Carlson R P, Gilman S C, Hodge T G, O'Neill-Davis L, Blazek E M, Lewis A J
J Immunopharmacol. 1984;6(1-2):69-78. doi: 10.3109/08923978409026459.
We examined the effects of two prostaglandin synthetase inhibitors, aspirin and oxaprozin, on the development of lupus-like disease in MRL/1 mice. Daily oral administration of 100 mg/kg of these compounds over a period of 3 months significantly reduced thymic lymphoid hyperplasia. In addition, aspirin but not oxaprozin significantly lowered total lymphocyte counts in the peripheral blood. Other drug-related changes, including reduced hyperplasia in the spleen and lymph nodes and an improvement in kidney vasculitis by aspirin, did not reach statistical significance. Neither aspirin nor oxaprozin influenced the circulating levels of anti-ds DNA antibodies or the severity of kidney glomerulonephritis. While the overall effects of these cyclooxygenase inhibitors were not dramatic, the results do indicate that further studies are warranted to determine the precise therapeutic role, if any, for PG-synthetase inhibitors in lupus-like disease.
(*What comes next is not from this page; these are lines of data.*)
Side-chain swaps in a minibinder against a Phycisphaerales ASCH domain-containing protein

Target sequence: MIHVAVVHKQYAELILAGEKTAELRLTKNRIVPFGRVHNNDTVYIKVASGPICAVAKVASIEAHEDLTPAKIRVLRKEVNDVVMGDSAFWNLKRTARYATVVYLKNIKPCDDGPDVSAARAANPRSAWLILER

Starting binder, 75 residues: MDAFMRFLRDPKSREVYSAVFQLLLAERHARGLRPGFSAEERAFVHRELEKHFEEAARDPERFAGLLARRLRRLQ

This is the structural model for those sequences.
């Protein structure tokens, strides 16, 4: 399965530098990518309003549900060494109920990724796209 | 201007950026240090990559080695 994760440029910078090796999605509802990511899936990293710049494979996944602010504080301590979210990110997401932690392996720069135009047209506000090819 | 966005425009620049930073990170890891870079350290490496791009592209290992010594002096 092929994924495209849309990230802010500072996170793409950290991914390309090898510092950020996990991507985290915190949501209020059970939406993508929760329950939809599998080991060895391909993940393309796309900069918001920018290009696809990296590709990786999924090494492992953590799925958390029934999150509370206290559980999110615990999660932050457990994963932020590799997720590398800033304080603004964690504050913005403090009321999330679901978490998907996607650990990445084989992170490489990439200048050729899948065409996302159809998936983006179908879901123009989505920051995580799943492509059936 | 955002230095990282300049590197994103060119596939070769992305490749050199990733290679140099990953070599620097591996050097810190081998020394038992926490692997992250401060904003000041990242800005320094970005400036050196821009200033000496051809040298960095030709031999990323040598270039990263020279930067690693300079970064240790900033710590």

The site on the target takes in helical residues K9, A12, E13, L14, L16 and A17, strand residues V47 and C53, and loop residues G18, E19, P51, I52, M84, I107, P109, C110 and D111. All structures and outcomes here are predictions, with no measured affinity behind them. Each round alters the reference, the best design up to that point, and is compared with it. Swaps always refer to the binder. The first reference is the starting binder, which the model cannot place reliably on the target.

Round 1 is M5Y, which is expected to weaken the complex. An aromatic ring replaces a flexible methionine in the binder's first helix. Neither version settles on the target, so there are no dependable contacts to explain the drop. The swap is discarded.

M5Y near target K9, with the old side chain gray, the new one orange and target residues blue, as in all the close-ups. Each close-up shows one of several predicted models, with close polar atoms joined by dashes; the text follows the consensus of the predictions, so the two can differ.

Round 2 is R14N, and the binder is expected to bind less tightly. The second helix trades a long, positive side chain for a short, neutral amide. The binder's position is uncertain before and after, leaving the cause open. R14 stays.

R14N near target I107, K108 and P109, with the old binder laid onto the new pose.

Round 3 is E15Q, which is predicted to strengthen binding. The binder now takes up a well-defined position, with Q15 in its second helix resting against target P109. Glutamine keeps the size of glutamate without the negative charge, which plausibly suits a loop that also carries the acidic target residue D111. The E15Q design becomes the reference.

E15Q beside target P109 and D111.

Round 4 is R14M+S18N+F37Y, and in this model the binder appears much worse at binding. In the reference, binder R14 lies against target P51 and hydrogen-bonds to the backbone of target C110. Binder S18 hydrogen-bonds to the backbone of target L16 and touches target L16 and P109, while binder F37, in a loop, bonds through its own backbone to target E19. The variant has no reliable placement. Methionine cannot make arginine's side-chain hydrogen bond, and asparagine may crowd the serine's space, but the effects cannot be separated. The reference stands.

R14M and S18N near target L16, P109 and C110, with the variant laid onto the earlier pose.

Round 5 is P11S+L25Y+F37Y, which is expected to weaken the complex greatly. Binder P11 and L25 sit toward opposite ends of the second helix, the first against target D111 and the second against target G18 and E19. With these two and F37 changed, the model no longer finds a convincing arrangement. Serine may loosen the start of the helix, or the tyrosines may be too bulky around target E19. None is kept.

我们研究了两种前列腺素合成酶抑制剂——阿司匹林和恶丙嗪,对MRL/1小鼠狼疮样疾病发展的影响。在3个月的时间里,每日口服100 mg/kg这些化合物可显著减轻胸腺淋巴样增生。此外,阿司匹林可显著降低外周血中的总淋巴细胞计数,而恶丙嗪则无此作用。其他与药物相关的变化,包括阿司匹林使脾脏和淋巴结增生减少以及改善肾血管炎,但未达到统计学意义。阿司匹林和恶丙嗪均未影响抗双链DNA抗体的循环水平或肾小球肾炎的严重程度。虽然这些环氧化酶抑制剂的总体效果并不显著,但结果确实表明有必要进行进一步研究,以确定PG合成酶抑制剂在狼疮样疾病中是否具有确切的治疗作用(若有)。